Dataset items
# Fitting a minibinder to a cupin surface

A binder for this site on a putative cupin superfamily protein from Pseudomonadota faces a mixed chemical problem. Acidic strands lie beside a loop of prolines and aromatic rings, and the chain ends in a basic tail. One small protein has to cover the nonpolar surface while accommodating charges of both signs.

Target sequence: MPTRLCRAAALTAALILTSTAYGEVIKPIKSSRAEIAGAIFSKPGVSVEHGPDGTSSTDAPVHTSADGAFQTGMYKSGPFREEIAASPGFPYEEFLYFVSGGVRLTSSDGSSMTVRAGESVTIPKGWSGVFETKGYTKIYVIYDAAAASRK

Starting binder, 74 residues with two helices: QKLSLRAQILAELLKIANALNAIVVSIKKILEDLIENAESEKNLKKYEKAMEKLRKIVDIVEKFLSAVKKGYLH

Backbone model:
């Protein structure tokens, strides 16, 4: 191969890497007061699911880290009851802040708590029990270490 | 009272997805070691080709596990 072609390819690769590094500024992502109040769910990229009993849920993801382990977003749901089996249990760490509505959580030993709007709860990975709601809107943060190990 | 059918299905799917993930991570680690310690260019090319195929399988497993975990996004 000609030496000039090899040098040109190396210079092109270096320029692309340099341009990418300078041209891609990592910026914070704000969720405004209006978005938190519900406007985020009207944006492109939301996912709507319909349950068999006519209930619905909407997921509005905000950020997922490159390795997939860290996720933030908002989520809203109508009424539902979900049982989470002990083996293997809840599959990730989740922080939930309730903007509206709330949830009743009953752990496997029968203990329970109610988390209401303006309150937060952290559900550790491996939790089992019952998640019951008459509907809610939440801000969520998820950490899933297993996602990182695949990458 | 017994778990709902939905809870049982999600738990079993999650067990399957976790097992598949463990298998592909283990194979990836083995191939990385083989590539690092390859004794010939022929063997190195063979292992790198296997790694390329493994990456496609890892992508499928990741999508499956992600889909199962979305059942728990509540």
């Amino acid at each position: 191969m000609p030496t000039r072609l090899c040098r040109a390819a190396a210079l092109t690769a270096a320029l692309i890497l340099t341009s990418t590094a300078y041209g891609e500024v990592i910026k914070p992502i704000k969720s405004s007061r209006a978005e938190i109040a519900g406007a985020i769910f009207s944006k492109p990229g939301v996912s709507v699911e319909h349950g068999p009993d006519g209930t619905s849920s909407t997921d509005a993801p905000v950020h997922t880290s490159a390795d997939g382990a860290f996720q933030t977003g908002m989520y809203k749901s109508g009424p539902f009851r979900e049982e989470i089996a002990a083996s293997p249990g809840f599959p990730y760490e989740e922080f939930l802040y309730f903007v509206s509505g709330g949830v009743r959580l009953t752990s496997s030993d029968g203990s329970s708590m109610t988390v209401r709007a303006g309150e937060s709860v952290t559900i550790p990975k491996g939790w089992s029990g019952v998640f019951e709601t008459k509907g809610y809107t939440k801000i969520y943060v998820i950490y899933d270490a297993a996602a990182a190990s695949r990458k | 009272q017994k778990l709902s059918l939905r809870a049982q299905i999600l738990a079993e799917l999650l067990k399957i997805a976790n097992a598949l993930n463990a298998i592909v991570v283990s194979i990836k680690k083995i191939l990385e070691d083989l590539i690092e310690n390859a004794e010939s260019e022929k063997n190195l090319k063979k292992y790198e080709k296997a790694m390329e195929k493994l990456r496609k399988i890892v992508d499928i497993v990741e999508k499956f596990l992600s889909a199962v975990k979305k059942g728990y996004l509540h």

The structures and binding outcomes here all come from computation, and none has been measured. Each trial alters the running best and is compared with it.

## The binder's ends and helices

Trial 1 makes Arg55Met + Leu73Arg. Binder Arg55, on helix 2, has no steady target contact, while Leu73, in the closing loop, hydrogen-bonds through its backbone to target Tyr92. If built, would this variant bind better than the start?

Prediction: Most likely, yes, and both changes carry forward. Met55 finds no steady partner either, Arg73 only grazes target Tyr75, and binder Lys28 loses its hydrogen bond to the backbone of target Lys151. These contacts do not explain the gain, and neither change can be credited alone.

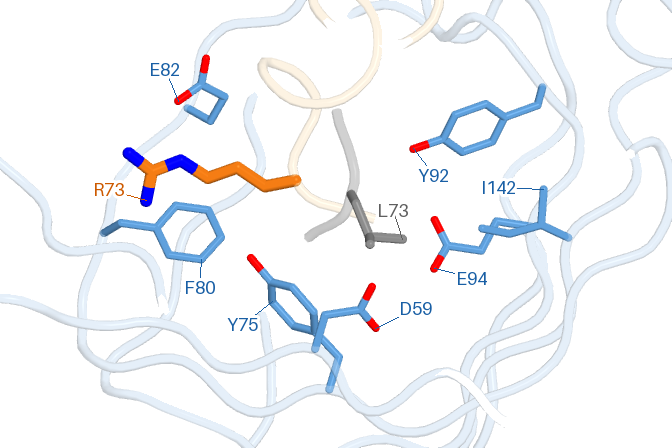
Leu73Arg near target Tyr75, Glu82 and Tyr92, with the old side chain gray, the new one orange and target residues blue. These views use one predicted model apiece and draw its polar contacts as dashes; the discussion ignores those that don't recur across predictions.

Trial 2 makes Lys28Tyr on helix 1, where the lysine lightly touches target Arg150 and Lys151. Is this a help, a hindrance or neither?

Your assignment
How many lines in the entries contain the string "while"? Give the number only.

Answer to the problem
2